_PROMPT:_ In the records below, tally every line containing "User". Report only the total.

_MATERIAL FOR THIS TASK:_
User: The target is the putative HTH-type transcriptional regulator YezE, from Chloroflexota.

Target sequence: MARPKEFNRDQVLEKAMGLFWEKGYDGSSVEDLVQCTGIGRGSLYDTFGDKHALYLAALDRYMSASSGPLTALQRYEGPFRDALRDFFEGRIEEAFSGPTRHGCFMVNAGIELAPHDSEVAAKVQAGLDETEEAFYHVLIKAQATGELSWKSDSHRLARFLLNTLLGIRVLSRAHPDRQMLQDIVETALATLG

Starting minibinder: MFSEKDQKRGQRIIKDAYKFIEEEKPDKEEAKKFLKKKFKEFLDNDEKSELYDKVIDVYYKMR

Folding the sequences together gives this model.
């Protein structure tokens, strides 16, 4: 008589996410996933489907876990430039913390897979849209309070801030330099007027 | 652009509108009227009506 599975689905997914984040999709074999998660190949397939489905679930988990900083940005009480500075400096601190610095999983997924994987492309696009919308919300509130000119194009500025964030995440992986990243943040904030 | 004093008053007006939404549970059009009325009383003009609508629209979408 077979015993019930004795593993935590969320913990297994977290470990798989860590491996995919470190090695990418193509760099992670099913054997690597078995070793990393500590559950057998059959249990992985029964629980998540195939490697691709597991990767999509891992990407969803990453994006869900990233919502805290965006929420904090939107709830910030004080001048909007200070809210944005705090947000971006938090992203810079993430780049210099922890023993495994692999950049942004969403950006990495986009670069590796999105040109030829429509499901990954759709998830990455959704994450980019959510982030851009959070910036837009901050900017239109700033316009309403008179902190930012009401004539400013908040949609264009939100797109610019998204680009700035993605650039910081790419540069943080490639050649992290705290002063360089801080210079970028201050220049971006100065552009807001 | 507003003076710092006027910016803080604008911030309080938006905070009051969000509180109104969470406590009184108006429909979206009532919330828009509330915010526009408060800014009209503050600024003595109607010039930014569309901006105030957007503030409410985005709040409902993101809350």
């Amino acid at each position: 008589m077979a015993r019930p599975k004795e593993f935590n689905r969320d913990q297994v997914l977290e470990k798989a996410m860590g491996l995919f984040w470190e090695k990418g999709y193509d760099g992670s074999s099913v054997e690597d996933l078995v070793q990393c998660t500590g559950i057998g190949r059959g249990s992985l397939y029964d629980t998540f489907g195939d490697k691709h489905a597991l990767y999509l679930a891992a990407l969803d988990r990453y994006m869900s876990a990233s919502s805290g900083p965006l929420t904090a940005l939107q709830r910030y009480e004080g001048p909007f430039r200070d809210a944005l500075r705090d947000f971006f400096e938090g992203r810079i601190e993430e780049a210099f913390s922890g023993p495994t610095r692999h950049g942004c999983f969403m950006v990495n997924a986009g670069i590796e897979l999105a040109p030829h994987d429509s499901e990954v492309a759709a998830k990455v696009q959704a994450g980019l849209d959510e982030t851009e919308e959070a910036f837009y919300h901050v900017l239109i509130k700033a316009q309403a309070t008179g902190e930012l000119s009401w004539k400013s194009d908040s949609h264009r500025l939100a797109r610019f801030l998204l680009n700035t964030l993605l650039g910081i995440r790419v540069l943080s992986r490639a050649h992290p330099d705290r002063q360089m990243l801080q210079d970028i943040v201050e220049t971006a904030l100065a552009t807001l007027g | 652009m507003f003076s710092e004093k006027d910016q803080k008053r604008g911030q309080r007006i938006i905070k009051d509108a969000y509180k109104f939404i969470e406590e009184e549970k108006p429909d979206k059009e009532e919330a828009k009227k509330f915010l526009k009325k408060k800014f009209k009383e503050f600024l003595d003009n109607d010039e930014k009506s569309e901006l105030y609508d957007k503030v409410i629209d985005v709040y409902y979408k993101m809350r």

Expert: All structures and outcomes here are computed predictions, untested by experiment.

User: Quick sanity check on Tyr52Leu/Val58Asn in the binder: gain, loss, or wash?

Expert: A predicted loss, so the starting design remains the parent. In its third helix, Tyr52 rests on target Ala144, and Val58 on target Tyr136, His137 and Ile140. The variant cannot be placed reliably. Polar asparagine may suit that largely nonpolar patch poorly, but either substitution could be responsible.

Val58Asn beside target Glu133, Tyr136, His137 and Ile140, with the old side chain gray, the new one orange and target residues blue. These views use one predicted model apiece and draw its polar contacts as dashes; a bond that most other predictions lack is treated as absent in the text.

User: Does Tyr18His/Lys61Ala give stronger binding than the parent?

_SOLUTION FOR THIS PROBLEM:_ 3